Dati alla mano in Italia si registra una media nazionale del 70% di obiezione di coscienza tra i ginecologi ospedalieri, in Sicilia si raggiunge ben l’87%. Questi numeri fanno capire chiaramente come le donne ad oggi non siano libere e quanto necessario sia lottare quotidianamente per strappare pezzi di libertà ad un sistema capitalista e patriarcale che in molteplici modi perpetra la violenza di genere. "Negare il diritto all'aborto è violenza sulle donne”, urlano le donne in presidio. Una serie di interventi da parte di tutte le realtà che in città si occupano di genere e di diritti delle donne ha animato il presidio, fra queste: Casa delle Donne, Donne dello Zen, Uaar, Donne di Benin City, Palermo Pride, Arci gay Palermo.

L’apice del pomeriggio di rivendicazione e solidarietà è stato raggiunto con una performance che ha dato particolare luce al tema della donna come mero organo riproduttivo: sulla scena si è vista irrompere una donna vestita come Difred, la protagonista del celebre romanzo di Margaret Atwood “Il racconto dell’ancella” più volte usato dal movimento come simbolo della lotta per l’emancipazione femminile.

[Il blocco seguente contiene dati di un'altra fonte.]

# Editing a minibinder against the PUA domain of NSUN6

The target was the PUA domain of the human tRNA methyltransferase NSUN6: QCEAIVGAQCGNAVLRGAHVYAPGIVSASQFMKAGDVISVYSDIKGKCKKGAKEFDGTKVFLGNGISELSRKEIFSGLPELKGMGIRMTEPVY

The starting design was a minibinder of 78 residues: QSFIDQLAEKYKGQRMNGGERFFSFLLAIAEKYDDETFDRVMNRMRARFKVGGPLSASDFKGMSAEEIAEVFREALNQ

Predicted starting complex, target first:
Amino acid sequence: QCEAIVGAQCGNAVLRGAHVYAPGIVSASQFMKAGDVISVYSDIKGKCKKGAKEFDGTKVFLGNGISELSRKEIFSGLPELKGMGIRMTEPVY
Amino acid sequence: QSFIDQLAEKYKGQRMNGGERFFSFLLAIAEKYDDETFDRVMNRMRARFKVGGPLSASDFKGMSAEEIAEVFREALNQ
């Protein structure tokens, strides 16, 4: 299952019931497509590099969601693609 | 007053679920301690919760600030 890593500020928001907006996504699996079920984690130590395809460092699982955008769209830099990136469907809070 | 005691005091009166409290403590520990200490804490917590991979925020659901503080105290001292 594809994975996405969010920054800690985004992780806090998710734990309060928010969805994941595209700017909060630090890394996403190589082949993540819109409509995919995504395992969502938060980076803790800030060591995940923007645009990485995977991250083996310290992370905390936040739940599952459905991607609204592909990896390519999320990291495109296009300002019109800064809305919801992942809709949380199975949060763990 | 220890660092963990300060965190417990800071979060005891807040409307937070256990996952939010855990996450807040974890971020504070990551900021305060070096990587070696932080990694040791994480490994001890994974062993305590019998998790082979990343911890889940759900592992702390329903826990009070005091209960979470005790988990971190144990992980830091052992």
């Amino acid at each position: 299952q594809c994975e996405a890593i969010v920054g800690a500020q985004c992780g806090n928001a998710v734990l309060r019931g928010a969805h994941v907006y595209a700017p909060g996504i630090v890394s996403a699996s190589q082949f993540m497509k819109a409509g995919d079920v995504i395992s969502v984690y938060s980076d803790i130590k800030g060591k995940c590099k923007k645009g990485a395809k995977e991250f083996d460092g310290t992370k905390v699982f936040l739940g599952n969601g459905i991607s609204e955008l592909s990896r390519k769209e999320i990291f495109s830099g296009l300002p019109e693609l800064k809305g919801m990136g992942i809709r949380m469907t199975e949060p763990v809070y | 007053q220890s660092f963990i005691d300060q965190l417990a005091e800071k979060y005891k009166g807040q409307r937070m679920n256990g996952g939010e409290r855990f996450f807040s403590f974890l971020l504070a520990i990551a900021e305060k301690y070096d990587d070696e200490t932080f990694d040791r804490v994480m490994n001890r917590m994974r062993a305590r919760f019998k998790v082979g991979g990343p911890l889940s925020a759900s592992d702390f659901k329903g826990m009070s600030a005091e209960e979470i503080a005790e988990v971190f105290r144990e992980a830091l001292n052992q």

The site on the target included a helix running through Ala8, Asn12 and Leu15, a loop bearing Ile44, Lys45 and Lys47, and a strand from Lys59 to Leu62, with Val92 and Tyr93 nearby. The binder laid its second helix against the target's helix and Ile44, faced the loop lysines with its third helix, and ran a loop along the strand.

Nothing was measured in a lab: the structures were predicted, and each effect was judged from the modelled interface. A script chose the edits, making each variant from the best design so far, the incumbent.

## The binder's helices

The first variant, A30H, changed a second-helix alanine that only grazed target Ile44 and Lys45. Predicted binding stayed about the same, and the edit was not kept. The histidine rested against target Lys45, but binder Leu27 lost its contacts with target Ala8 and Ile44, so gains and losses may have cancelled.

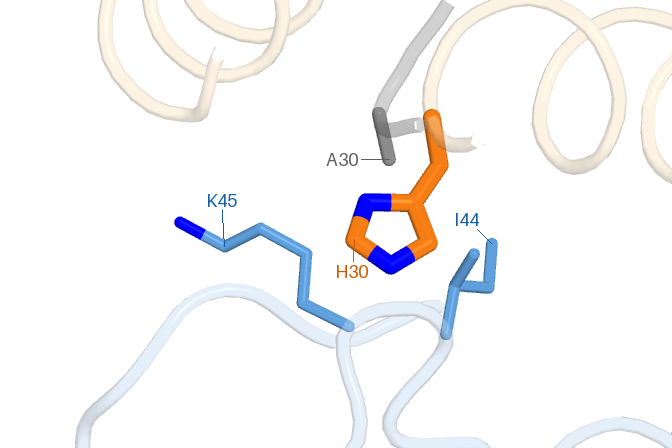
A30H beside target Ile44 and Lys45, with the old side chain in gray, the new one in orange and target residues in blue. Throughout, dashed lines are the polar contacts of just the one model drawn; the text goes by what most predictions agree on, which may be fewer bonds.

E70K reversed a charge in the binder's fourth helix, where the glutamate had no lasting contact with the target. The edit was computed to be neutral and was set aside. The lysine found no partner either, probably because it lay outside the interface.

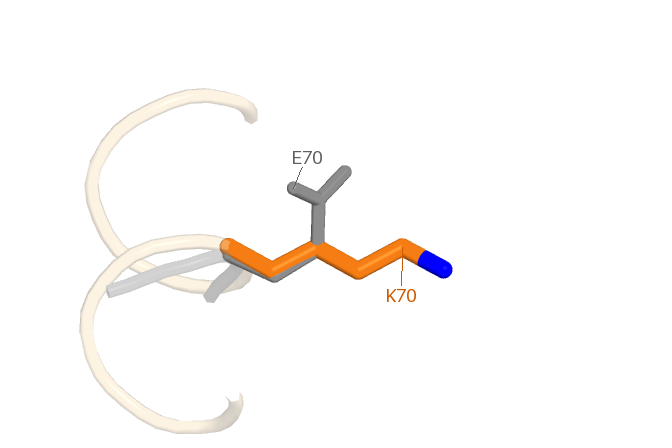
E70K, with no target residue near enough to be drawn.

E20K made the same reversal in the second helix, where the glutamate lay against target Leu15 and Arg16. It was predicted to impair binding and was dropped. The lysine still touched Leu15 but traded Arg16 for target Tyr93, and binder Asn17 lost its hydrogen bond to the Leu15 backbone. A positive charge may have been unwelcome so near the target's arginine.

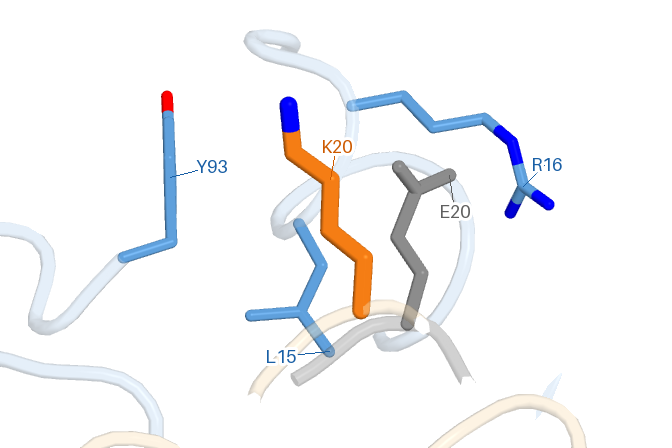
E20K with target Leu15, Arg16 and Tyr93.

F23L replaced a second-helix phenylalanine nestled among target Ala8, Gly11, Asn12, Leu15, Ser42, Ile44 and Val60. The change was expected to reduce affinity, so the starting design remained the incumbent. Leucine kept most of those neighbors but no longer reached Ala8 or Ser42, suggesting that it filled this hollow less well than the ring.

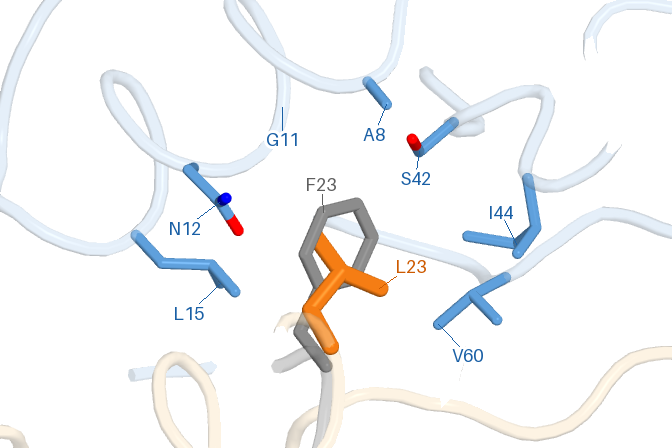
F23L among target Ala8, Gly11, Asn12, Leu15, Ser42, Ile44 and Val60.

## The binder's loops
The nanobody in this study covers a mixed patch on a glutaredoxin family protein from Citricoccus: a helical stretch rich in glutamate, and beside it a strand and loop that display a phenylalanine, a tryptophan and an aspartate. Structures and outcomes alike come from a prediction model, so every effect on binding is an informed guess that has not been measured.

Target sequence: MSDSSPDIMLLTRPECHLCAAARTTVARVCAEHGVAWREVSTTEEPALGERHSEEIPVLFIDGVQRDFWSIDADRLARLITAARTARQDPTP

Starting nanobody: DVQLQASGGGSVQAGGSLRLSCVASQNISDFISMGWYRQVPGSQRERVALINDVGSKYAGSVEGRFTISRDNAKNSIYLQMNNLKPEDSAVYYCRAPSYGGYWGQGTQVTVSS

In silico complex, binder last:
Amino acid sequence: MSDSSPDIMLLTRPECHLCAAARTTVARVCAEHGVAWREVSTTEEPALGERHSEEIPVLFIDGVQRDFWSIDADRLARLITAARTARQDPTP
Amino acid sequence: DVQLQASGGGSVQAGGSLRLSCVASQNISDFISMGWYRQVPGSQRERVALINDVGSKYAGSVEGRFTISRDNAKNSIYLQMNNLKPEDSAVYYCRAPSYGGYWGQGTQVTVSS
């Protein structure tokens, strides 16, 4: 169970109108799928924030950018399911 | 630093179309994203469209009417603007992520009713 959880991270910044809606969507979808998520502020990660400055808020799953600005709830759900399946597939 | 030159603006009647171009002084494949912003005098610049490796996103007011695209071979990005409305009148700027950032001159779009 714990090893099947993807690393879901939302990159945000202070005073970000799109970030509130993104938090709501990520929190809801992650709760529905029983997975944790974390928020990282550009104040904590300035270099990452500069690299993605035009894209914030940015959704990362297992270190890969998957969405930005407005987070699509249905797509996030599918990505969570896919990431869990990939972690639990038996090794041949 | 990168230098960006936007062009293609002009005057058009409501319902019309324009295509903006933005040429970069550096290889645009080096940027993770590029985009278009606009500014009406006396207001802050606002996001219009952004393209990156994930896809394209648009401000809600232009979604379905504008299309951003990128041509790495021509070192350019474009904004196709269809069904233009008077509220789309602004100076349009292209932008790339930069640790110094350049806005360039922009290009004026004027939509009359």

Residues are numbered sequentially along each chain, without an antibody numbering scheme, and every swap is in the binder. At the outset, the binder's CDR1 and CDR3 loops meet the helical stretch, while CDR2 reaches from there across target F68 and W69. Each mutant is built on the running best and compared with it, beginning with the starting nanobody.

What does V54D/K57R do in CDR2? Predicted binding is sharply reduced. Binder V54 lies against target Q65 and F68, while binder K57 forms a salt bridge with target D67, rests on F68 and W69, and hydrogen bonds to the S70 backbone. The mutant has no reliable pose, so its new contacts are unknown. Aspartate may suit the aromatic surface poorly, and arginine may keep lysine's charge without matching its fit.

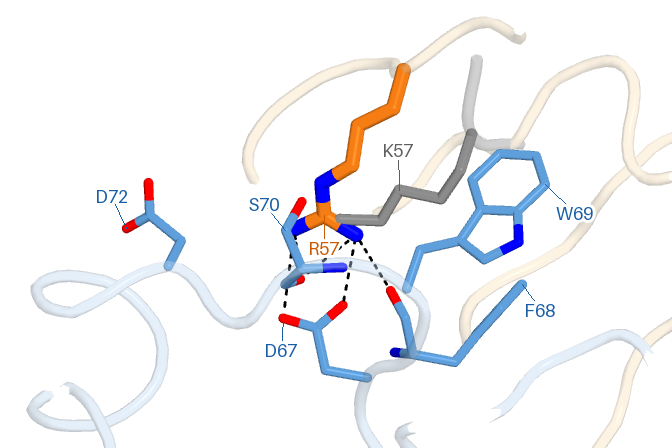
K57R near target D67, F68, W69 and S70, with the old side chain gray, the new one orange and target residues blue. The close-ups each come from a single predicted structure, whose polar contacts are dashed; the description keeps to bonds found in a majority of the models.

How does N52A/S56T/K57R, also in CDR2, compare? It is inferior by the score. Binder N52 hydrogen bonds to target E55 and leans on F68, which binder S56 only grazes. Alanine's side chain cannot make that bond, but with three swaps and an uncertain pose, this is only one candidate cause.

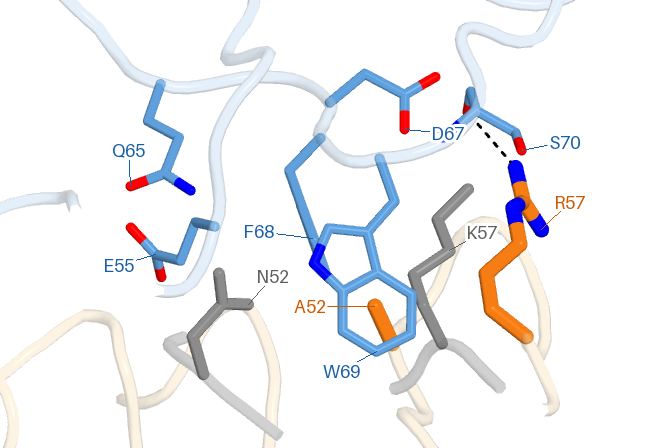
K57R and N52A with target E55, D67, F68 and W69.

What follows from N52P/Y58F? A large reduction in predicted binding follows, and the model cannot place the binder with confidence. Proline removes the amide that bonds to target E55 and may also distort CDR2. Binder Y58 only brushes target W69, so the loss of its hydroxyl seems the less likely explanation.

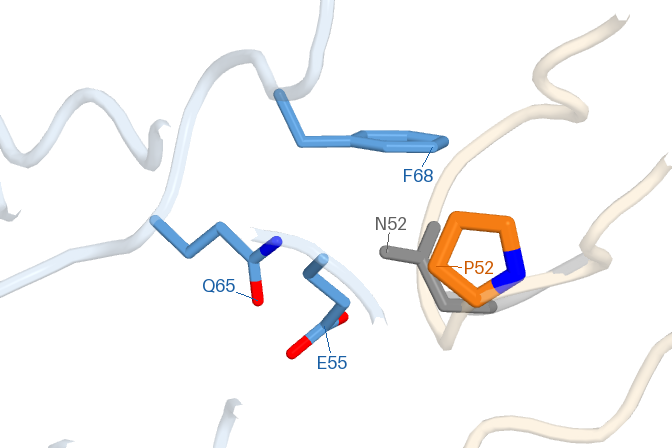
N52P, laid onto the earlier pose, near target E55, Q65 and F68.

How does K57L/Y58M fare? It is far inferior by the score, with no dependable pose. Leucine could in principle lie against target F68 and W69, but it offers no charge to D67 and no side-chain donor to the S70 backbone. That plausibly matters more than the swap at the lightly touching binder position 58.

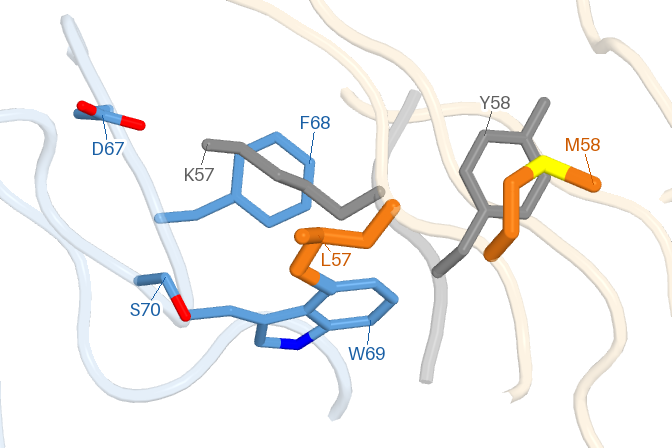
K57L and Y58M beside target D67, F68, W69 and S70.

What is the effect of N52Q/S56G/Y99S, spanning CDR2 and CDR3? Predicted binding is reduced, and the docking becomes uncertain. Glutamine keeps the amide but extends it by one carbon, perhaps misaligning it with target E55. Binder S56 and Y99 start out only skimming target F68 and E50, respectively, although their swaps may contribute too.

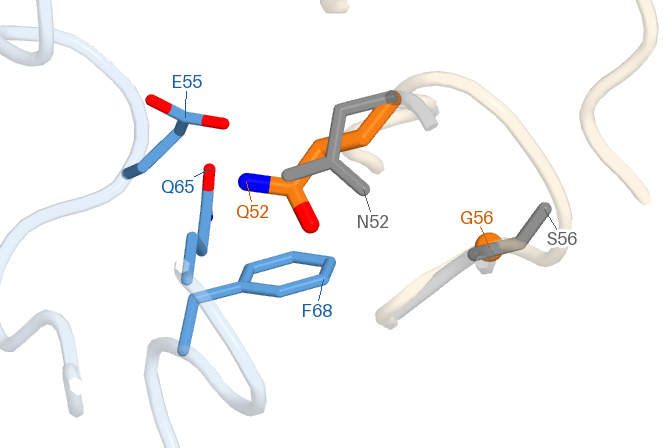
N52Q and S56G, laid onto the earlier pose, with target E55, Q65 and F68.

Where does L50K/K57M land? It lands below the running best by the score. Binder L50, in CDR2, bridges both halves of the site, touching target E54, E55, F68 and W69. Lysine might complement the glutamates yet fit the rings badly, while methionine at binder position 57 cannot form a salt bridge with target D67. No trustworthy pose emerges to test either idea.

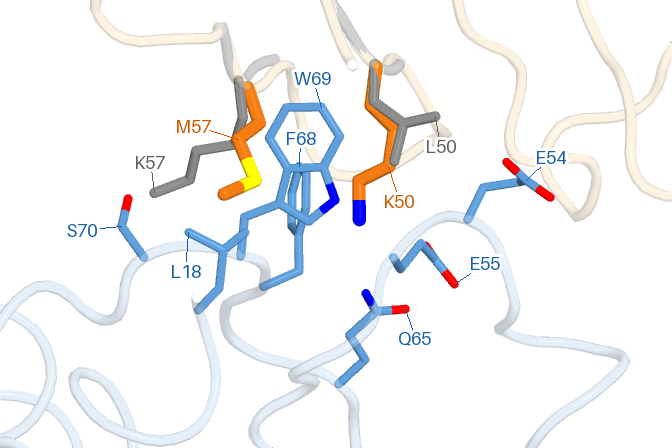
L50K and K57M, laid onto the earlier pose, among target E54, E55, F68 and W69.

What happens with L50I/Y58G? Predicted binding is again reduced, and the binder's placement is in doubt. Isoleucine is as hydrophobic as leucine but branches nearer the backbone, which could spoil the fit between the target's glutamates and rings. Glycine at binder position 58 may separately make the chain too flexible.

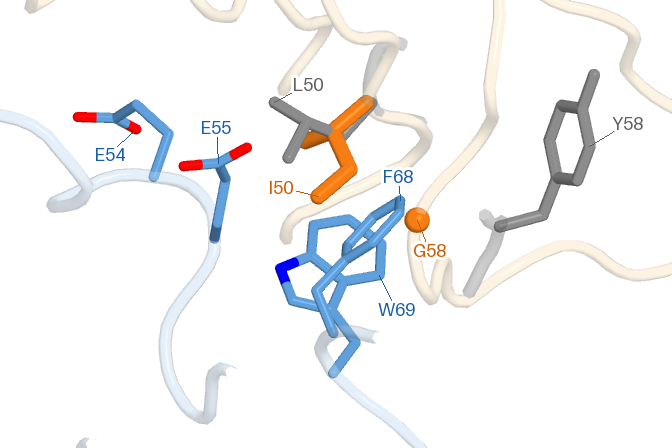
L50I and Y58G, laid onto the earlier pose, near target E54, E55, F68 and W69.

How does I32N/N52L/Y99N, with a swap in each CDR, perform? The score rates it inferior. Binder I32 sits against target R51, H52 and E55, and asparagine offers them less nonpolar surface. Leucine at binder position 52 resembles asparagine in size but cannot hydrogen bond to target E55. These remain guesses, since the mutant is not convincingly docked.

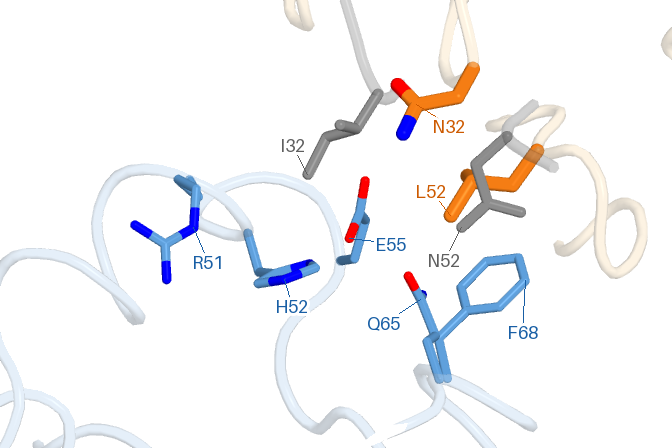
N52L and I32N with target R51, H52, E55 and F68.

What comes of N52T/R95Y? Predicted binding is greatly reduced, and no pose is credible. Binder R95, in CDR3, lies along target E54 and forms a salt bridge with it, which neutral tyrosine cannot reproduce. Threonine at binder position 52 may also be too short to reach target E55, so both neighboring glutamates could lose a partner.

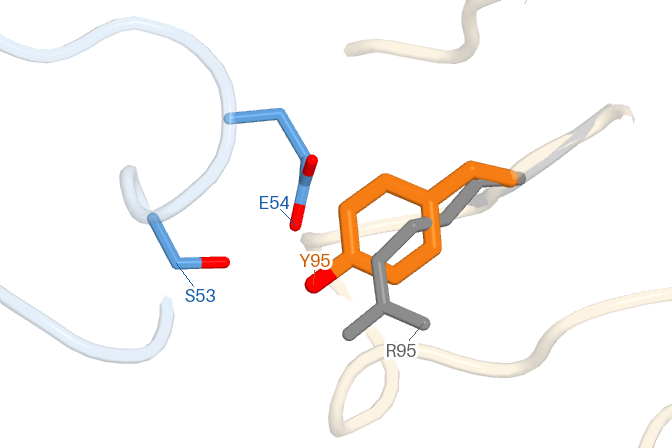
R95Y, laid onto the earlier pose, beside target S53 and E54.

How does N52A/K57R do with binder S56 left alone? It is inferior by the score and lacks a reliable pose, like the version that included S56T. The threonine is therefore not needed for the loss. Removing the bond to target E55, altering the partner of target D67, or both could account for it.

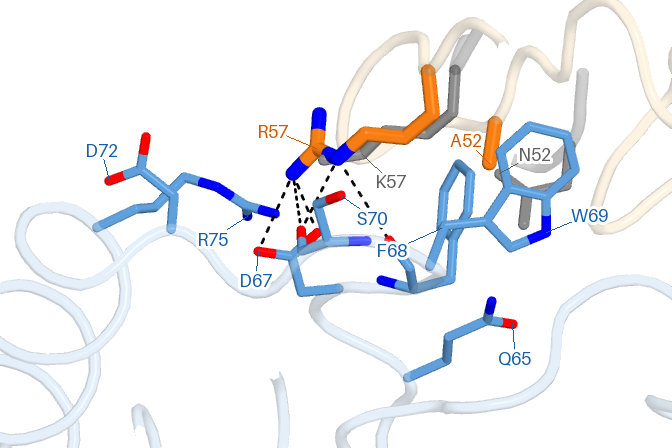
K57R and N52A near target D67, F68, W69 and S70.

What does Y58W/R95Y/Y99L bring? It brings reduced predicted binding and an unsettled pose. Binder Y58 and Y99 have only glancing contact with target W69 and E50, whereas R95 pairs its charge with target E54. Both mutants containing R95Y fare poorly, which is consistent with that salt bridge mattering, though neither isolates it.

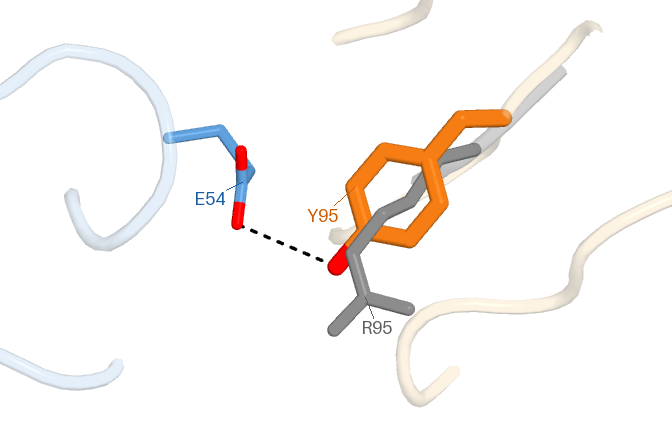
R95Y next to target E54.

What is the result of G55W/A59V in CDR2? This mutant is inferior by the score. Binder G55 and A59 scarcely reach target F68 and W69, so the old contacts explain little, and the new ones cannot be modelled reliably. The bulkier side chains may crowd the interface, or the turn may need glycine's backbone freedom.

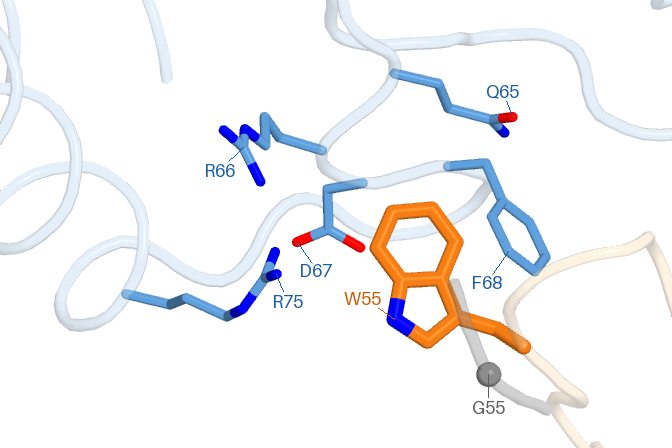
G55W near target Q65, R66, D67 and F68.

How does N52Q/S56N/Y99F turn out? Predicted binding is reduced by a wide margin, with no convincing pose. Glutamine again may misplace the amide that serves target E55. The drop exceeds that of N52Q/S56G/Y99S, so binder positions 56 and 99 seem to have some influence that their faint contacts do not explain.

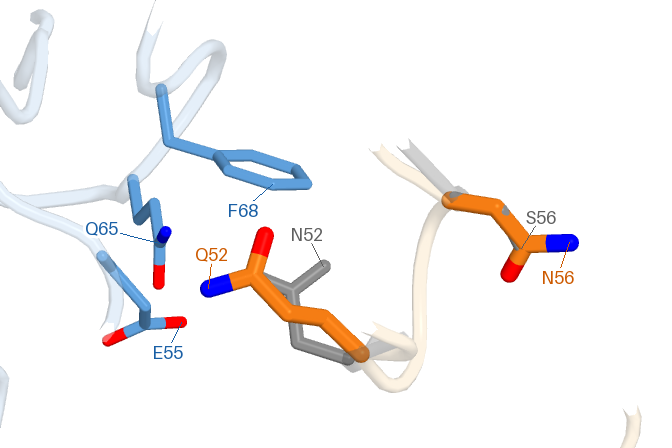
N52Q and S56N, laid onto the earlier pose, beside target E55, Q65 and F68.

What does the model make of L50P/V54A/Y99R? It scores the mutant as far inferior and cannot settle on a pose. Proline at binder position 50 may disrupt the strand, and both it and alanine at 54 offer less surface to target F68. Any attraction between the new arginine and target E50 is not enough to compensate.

"L'attualità ci dimostra quanto sia necessario parlare di diritto all'aborto. La crisi pandemica poi - si legge in una nota - è stata terreno fertile e legittimante per il sistema. Lockdown per le donne, infatti, ha significato e significa sovraccarico di lavoro familiare, smart working e didattica a distanza dei figli, con il rischio che il tempo dedicato al lavoro diventi tutto il tempo a disposizione per vivere. Lockdown ha significato e significa precarietà e disoccupazione soprattutto per le donne che in maggior percentuale svolgono lavori precari, in nero e sottopagati. La pandemia ha fatto emergere con maggiore potenza tutte le criticità del sistema patriarcale e capitalistico in cui viviamo, che continua a calpestare i diritti di noi donne, a partire dal diritto alla salute. Nell’attuale momento di emergenza sanitaria infatti diventa sempre più complicato l’accesso all’interruzione volontaria di gravidanza. All’altissimo numero di obiettori di coscienza si aggiungono la sospensione o la riduzione del servizio in alcuni ospedali, l’assenza di procedure chiare e uniformi su somministrazione dei tamponi ed eventuale positività delle donne che vogliono abortire, e soprattutto la mancata attuazione delle nuove linee guida ministeriali sull’aborto farmacologico, che invece proprio in questo momento potrebbe essere parte integrante della soluzione. Limitare il diritto all'aborto è violenza sulle donne! La violenza fisica e il femminicidio sono solo la punta dell’iceberg. L’obiezione di coscienza è violenza sulle donne. Lo smantellamento dei consultori è violenza sulla donne. Il definanziamento dei centri antiviolenza è violenza sulle donne. La tampon tax è violenza sulle donne. Il lavoro di cura non retribuito è violenza sulla donne. La violenza di genere assume molteplici forme e noi saremo sempre pronte a stanarle e combatterle".